About the project
This experimental project is aimed at a fundamental investigation into the noise generation and transmission mechanisms of components such as valves and pumps located within fluid filled pipework, which may be a major source of noise within industrial systems. The project aims to develop more accurate methods for predicting noise levels and influence ways to reduce it.
In industries where large fluid-filled pipework systems are utilised, issues have been identified with noise and vibration being generated and transmitted by or through the fluid. Valves, pumps and other fluid-moving devices are known generators of noise; that fluid-borne noise contributes to system-level noise and vibration which needs to be managed. Current methods for predicting this noise are based on British standards that are known to be low fidelity in some circumstances, particularly for narrowband components.
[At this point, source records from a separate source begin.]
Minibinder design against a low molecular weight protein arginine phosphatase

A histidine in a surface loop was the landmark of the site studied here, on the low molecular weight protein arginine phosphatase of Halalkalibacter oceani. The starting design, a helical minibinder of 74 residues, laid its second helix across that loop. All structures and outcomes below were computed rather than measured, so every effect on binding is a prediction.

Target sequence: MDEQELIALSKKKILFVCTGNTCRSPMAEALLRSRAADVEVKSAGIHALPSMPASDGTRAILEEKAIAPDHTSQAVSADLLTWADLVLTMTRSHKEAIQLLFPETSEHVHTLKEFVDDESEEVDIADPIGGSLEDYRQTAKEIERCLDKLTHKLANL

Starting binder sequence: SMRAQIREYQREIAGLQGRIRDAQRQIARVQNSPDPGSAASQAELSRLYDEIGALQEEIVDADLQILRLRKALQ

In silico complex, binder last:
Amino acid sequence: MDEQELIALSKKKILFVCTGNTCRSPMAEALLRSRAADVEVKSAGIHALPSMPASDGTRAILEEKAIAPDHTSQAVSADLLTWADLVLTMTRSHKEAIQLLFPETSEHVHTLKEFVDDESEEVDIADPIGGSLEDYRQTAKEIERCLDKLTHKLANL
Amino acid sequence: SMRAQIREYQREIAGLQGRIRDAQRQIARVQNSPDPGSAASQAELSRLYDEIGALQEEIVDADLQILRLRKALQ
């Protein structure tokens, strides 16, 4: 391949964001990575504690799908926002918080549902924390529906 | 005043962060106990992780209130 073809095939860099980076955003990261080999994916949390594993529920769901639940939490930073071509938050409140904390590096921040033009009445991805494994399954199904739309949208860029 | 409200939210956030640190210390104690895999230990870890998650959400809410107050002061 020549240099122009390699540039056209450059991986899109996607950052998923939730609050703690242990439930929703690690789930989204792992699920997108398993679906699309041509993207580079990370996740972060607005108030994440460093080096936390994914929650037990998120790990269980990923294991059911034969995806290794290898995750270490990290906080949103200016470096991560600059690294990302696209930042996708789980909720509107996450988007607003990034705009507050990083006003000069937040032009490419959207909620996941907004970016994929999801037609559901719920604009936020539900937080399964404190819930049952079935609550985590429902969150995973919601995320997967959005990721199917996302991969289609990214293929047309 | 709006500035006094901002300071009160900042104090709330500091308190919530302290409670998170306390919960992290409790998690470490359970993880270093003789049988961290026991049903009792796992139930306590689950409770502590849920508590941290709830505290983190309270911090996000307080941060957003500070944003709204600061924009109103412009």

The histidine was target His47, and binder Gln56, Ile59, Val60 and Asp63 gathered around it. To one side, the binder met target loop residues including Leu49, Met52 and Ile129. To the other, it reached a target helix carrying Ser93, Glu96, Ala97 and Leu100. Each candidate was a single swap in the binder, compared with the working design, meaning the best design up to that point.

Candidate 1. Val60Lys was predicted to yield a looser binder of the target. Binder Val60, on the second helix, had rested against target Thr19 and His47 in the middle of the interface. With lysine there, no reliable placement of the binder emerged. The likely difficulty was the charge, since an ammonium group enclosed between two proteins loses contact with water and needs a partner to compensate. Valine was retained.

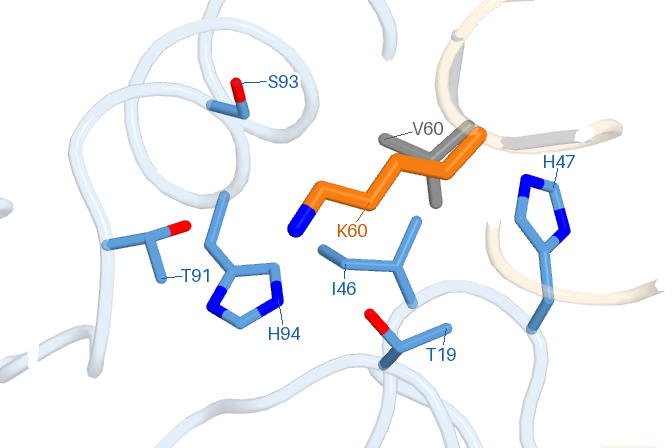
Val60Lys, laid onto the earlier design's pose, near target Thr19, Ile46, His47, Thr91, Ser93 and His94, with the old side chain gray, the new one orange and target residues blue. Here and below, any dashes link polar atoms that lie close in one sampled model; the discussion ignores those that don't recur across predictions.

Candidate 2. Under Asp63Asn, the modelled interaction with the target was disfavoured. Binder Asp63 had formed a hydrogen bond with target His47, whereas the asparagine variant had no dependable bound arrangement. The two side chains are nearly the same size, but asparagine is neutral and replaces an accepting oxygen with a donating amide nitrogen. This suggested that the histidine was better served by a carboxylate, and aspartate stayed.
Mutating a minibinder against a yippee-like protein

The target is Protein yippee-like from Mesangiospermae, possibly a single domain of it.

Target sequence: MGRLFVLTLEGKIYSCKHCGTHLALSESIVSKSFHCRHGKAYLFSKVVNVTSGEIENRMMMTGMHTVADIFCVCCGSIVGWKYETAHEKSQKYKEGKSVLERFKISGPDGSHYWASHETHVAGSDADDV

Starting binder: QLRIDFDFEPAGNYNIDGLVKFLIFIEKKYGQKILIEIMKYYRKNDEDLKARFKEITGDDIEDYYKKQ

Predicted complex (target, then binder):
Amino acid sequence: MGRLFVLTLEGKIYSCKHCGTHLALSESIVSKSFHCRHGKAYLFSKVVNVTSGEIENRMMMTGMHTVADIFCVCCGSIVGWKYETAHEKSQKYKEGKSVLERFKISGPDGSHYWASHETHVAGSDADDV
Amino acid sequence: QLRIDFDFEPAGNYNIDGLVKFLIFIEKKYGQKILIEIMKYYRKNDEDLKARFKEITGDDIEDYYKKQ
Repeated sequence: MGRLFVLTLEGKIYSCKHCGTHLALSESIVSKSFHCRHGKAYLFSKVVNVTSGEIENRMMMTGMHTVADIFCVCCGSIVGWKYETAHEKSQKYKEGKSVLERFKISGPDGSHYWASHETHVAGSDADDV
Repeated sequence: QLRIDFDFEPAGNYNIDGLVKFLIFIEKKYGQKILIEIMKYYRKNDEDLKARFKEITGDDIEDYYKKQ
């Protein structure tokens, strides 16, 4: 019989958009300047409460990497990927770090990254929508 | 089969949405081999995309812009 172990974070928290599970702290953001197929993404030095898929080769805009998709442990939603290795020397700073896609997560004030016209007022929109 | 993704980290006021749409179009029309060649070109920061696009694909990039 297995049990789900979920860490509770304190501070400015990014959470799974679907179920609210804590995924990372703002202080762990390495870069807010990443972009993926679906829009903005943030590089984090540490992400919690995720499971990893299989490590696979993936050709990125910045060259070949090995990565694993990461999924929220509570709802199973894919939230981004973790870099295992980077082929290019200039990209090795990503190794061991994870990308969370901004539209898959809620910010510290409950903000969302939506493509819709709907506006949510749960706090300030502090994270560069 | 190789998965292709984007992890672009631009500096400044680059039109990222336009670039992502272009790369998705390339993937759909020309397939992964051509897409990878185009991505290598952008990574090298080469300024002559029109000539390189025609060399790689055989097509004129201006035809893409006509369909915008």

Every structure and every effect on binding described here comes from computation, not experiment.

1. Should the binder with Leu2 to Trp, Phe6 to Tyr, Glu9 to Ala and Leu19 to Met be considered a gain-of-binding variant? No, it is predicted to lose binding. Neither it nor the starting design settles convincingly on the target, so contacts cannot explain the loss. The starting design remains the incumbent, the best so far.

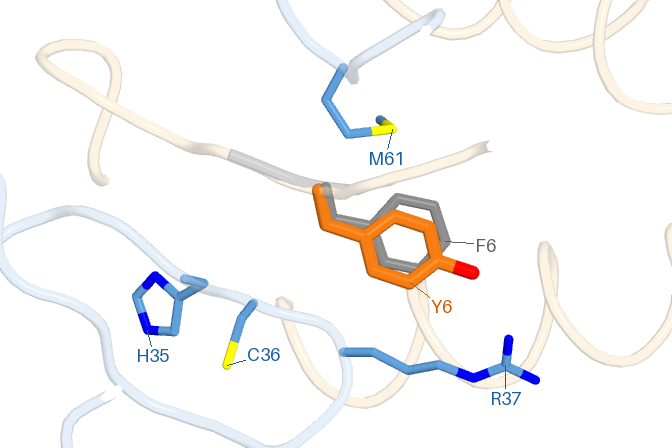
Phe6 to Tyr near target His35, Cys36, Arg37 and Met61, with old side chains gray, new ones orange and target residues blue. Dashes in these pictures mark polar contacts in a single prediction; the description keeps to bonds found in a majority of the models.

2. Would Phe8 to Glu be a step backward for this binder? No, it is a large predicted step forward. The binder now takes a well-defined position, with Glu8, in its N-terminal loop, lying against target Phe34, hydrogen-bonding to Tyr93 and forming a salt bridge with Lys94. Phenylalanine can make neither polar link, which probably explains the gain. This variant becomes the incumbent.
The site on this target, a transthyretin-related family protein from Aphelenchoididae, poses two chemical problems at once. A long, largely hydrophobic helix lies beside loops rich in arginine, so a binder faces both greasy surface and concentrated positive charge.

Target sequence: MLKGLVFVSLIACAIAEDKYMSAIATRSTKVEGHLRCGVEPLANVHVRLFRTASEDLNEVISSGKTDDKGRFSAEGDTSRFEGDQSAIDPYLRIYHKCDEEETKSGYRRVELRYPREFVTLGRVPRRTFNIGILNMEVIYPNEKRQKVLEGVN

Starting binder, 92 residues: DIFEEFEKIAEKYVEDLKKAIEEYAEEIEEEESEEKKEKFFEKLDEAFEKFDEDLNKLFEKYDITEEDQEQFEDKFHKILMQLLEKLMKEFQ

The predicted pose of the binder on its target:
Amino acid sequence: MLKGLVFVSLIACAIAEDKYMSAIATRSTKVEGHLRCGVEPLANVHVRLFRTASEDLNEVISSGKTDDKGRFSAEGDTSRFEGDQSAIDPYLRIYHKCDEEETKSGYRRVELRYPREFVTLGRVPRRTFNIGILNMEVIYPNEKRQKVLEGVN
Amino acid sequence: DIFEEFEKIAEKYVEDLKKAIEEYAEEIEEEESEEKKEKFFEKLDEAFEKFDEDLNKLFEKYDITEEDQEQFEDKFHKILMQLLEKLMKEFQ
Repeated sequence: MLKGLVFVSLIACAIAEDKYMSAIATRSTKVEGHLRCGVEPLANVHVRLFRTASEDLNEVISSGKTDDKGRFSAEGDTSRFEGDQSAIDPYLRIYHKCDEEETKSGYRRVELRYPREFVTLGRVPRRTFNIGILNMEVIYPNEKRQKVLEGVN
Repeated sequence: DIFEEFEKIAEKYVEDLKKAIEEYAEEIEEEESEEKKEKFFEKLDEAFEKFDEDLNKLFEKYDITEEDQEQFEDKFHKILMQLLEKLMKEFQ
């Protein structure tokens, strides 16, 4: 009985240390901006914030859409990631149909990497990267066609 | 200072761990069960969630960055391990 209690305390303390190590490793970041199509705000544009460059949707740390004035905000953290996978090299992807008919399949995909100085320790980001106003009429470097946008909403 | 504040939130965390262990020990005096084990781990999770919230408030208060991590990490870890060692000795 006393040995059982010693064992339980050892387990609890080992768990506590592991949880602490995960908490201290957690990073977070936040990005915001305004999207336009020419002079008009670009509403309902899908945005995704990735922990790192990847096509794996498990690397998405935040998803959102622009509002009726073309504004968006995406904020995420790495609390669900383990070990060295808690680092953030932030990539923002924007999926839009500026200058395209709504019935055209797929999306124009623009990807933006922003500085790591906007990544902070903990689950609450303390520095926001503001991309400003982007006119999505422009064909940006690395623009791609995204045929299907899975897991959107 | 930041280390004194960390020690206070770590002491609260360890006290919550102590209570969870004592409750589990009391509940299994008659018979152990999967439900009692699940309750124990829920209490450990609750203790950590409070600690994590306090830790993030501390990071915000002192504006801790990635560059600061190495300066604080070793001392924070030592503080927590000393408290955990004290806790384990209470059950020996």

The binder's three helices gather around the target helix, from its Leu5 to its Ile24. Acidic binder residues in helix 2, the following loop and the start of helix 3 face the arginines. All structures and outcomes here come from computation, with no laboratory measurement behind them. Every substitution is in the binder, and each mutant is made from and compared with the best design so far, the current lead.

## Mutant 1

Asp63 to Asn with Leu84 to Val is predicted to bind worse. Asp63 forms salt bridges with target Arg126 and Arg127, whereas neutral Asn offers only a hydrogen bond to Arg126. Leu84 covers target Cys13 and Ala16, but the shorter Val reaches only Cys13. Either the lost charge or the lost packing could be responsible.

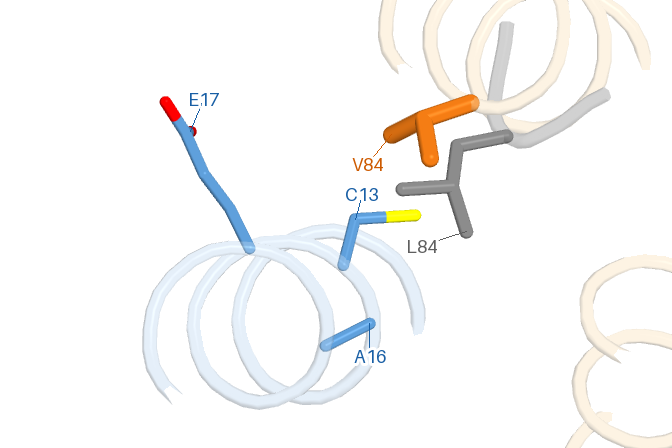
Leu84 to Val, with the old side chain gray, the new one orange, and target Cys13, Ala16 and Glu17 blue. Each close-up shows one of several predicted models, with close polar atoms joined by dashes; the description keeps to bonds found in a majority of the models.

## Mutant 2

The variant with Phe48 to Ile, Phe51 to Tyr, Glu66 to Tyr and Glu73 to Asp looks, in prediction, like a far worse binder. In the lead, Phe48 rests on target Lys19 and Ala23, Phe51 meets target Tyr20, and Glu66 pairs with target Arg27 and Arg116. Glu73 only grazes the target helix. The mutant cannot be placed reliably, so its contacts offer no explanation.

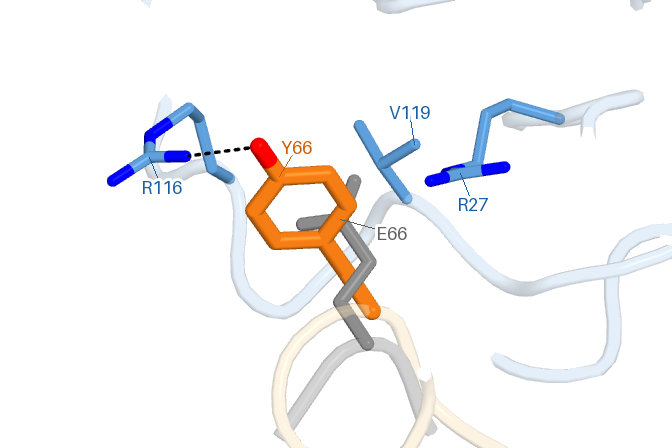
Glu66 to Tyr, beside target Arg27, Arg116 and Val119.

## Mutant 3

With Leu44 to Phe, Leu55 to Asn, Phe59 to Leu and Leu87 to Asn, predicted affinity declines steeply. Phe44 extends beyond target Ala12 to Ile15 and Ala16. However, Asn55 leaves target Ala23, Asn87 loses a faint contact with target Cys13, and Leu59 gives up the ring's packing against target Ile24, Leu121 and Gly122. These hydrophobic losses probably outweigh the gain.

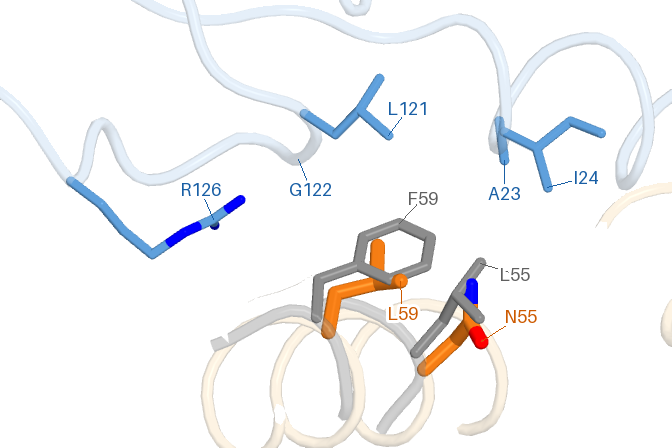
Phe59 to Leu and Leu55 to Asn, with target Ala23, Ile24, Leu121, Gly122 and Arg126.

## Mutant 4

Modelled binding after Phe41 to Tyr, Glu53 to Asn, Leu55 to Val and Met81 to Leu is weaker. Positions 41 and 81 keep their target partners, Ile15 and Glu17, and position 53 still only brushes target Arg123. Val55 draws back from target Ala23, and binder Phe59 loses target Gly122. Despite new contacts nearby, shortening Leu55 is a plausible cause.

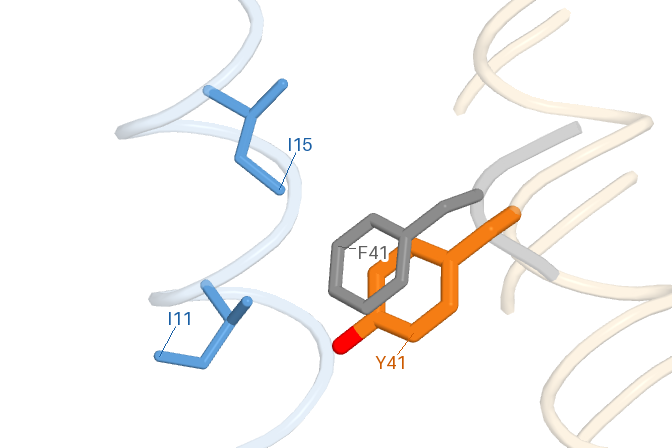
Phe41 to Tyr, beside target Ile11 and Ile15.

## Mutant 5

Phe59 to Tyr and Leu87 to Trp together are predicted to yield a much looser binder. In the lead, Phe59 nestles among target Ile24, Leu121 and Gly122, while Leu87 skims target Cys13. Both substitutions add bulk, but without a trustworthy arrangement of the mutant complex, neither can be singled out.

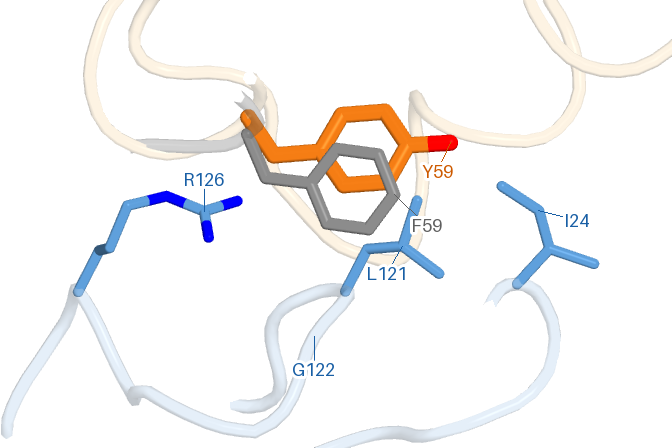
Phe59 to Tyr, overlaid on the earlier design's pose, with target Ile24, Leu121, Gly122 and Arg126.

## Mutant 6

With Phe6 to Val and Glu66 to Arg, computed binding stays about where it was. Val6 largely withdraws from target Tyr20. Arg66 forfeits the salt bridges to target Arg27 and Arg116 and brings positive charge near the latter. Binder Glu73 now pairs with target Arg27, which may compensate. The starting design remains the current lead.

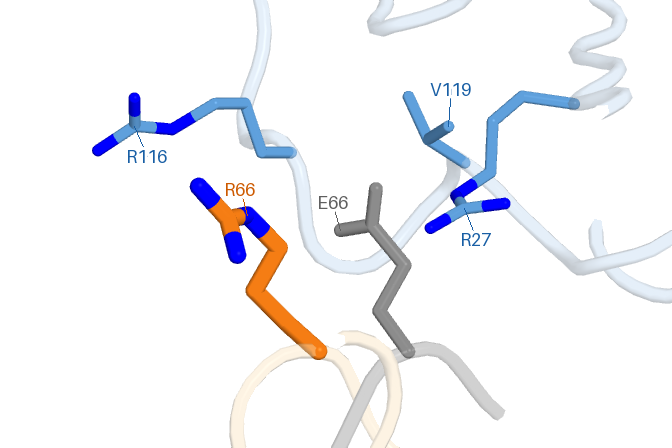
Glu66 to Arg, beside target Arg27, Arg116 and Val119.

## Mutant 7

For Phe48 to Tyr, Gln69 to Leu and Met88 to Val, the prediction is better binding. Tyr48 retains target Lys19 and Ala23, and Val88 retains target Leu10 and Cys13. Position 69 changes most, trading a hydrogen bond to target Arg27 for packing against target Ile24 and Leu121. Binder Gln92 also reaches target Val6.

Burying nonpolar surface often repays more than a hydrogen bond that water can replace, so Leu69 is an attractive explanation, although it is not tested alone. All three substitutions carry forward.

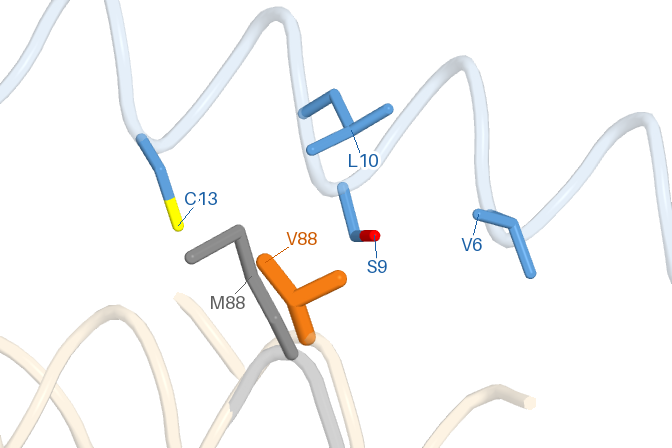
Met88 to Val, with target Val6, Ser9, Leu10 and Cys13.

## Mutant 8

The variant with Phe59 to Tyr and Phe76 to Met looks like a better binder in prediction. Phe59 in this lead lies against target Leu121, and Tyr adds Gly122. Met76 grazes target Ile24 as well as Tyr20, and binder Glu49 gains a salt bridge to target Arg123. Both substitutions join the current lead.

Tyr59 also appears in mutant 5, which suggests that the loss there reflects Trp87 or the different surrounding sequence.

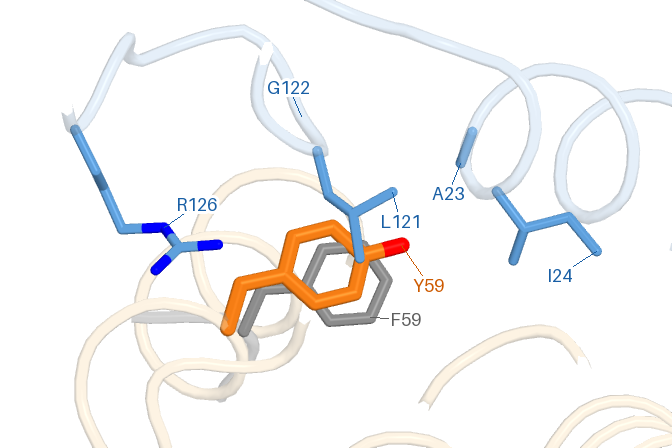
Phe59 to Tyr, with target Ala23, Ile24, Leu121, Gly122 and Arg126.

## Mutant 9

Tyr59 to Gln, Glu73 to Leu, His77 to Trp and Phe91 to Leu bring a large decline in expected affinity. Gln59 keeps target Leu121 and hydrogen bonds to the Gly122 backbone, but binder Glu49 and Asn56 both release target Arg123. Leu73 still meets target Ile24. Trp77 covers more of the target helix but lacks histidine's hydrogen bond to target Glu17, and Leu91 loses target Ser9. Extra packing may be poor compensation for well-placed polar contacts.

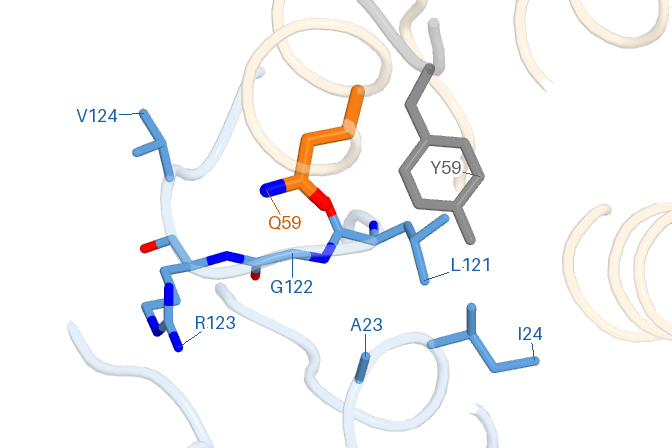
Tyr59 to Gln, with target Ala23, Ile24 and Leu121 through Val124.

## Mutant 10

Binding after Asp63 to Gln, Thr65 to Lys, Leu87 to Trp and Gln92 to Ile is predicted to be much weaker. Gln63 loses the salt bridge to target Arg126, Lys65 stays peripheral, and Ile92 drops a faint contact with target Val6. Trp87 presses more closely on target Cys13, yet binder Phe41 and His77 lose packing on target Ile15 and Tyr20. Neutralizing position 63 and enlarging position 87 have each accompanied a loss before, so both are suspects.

The initial phase of this project is aimed at developing a fluid filled rig containing a working section in which different devices, such as valves and pumps, can be located and its upstream and downstream noise measured. Measurements will be compared against predictions and the assumptions made in the prediction method tested against detailed noise flow measurements in the pipe.
The later phase of the project will be to develop an improved model for predicting the noise, based on high-level information relating to the device, such as electrical power consumption, pressure loss or rise, speed of rotation, and other appropriate information. The model will include an assessment of the prediction uncertainties.
Working closely with your supervisors and our industrial sponsor, Rolls-Royce, you'll learn to think independently, question assumptions, and conduct rigorous research that combines acoustics, measurements techniques and signal processing techniques. You'll improve your critical analysis skills and learn to communicate complex ideas clearly. By the end of your research, you'll have made an original contribution that advances academic understanding in this important area of engineering.